L’Osservatorio Multicanalità si propone di monitorare l’evoluzione del consumatore multicanale e il ruolo di internet e della tecnologia nelle dinamiche di acquisto.

la tendenza degli italiani a connettersi sempre più in mobilità: oggi il 56% di noi possiede uno smartphone in connessione, dato ci fa saltare in testa alla classifica europea di penetrazione mobile. Anche i tablet hanno un peso rilevante nelle nostre abitudini di consumo mediatico: l’ 85% lo utilizza per navigare su Internet, controllare la posta elettronica, scaricare applicazioni e leggere. Tutte queste attività, che possiamo chiamare di aggiornamento, sono facilitate dalla velocità di navigazione, dal trasporto e dalla semplicità di utilizzo del mezzo.

I device mobili incrementano anche il social networking: Facebook mantiene il maggior numero di consensi e il suo utilizzo mensile si attesta intorno alle 7 ore mensili per utente e 750 pagine visitate. Da vicino lo tallona Google+ che registra interessanti performance, e poi Twitter. Linkedin si configura solo in quarta posizione.

Nuovi stili di vita comportano a loro volta nuovi stili di consumo e di consumatori riassunti in 4 categorie:

  1. newbie: 5,3 milioni di individui,  hanno un  basso livello di interazione con le aziende, sono refrattari all’innovazione e hanno un processo d’acquisto poco strutturato
  2. old style surfer: 7,7 milioni di individui,target più rilevante con alta percentuale maschile.

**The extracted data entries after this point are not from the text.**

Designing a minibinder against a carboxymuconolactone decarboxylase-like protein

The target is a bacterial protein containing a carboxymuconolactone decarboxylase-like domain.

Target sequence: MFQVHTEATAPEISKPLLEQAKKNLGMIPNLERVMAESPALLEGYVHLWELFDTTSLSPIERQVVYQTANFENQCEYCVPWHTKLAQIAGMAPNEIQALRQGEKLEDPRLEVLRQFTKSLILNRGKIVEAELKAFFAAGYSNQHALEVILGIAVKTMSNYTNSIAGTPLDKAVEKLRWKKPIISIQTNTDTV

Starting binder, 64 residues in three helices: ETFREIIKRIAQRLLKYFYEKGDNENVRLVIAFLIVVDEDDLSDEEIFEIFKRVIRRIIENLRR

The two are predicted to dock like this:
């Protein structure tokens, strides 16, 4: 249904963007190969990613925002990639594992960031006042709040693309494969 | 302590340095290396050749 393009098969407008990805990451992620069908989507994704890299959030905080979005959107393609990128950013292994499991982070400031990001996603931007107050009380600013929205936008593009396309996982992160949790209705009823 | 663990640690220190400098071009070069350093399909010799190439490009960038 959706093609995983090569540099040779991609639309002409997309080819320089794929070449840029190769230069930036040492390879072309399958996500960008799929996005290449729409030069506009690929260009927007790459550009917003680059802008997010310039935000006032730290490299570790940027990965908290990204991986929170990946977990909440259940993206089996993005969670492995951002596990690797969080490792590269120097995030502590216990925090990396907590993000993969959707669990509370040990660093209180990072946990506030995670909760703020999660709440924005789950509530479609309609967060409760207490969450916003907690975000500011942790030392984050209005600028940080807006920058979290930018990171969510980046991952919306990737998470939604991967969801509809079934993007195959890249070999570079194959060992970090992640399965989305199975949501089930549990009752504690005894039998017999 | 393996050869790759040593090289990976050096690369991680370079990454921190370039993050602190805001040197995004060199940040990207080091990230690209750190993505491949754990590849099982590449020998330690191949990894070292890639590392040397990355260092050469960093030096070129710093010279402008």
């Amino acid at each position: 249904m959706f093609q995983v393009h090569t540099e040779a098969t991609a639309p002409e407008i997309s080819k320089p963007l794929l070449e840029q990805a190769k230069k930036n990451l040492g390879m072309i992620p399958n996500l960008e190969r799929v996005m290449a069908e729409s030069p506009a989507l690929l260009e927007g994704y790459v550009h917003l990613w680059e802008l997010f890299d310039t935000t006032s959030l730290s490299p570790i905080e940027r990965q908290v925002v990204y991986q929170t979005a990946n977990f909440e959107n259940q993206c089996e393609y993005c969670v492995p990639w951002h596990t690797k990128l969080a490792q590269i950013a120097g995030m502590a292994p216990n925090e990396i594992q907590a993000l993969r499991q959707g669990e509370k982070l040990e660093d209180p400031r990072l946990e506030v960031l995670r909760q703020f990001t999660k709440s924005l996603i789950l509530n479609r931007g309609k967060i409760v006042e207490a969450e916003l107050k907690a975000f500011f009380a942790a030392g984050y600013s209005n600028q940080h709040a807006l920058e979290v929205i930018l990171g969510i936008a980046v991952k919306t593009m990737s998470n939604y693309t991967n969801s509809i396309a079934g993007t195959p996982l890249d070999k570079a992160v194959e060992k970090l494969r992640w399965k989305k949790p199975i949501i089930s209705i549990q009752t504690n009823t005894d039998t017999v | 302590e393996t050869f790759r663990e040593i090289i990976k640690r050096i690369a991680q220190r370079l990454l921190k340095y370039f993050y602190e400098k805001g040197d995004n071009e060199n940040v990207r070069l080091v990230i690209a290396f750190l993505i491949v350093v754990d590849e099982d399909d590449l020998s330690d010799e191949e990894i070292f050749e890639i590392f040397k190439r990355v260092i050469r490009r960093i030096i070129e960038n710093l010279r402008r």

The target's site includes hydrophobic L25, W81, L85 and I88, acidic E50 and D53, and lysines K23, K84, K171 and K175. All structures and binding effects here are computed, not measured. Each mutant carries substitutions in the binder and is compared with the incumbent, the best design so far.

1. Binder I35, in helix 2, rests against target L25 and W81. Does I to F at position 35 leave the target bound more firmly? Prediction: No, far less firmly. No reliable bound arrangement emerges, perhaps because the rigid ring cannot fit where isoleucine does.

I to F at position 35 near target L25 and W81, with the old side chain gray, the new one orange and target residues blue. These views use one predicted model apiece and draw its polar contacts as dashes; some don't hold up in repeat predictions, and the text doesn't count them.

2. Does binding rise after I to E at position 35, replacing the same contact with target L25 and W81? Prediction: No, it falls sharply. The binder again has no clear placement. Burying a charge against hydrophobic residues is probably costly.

Attività di acquisto vecchio stile effettuata per risparmiare tempo.
  3. social shopper: 10,7 milioni di individui,Elevato grado di interazione con altri utenti e aziende. Esperti di shopping e di smart choice.
  4.  hyper reloaded: 7,6 milioni di individui,Hanno un’intensa vita sociale e durante il processo di acquisto vanno alla ricerca di molte informazioni.